ASSIGNMENT:
Take the lines from the beginning of the data below through the line holding "The predicted pose" and return exactly those.

Records from a dataset:
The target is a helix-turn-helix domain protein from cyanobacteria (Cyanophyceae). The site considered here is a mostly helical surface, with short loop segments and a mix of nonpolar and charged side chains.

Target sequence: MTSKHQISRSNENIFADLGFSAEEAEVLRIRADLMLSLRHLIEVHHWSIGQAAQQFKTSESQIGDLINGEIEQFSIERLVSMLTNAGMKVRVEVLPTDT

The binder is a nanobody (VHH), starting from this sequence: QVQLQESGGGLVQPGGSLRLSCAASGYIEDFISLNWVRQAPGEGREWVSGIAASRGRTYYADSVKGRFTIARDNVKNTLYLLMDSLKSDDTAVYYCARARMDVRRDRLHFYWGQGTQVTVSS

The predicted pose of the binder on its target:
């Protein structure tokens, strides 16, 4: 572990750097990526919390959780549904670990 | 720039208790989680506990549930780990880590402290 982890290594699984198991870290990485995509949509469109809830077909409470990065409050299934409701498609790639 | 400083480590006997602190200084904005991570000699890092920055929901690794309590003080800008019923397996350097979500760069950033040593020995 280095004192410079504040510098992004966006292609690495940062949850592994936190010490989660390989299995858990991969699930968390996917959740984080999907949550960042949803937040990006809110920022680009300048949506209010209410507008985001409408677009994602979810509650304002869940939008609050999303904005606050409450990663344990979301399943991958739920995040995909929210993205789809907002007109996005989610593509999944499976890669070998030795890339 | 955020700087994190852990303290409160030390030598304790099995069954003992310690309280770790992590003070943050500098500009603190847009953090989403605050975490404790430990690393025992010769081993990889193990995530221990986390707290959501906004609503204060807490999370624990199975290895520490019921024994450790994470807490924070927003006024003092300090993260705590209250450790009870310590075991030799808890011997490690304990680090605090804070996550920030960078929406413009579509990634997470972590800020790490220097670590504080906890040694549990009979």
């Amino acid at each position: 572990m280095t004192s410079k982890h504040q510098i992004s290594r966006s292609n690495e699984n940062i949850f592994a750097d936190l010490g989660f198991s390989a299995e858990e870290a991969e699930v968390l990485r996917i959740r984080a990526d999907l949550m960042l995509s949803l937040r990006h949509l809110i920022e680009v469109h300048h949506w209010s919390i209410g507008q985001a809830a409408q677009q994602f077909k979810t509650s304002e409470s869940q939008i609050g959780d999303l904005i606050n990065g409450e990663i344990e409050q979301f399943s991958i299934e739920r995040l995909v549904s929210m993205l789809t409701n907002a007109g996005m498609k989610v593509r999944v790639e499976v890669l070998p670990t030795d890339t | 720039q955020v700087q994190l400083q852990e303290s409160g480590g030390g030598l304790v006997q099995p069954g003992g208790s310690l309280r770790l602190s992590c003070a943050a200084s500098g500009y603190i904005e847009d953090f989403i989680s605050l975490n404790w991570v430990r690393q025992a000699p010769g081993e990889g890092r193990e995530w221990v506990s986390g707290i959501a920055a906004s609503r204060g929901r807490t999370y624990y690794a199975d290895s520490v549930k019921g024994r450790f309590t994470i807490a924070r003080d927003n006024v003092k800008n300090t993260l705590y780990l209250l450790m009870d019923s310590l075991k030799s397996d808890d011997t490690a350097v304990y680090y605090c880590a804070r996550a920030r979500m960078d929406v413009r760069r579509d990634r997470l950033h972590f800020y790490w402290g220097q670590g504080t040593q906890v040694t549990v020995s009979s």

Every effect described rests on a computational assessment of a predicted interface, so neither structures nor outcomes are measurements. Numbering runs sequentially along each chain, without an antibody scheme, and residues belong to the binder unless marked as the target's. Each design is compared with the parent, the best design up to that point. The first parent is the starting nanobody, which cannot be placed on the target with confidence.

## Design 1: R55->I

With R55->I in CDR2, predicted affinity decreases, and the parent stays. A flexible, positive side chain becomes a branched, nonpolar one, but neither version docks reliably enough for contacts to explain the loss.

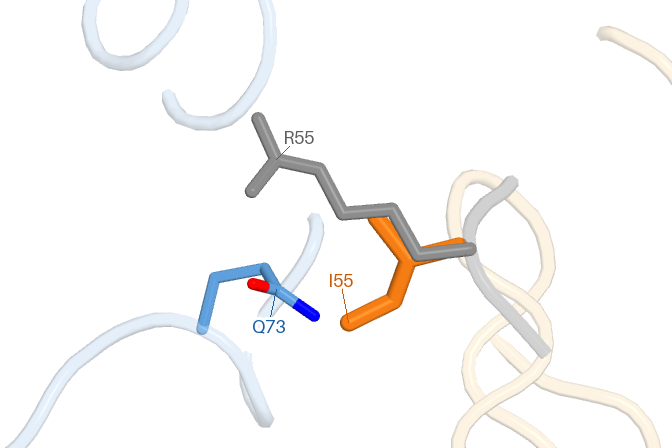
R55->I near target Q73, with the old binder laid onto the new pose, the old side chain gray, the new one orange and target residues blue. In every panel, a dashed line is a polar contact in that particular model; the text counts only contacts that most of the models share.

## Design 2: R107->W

TASK RESULT:
The target is a helix-turn-helix domain protein from cyanobacteria (Cyanophyceae). The site considered here is a mostly helical surface, with short loop segments and a mix of nonpolar and charged side chains.

Target sequence: MTSKHQISRSNENIFADLGFSAEEAEVLRIRADLMLSLRHLIEVHHWSIGQAAQQFKTSESQIGDLINGEIEQFSIERLVSMLTNAGMKVRVEVLPTDT

The binder is a nanobody (VHH), starting from this sequence: QVQLQESGGGLVQPGGSLRLSCAASGYIEDFISLNWVRQAPGEGREWVSGIAASRGRTYYADSVKGRFTIARDNVKNTLYLLMDSLKSDDTAVYYCARARMDVRRDRLHFYWGQGTQVTVSS

The predicted pose of the binder on its target:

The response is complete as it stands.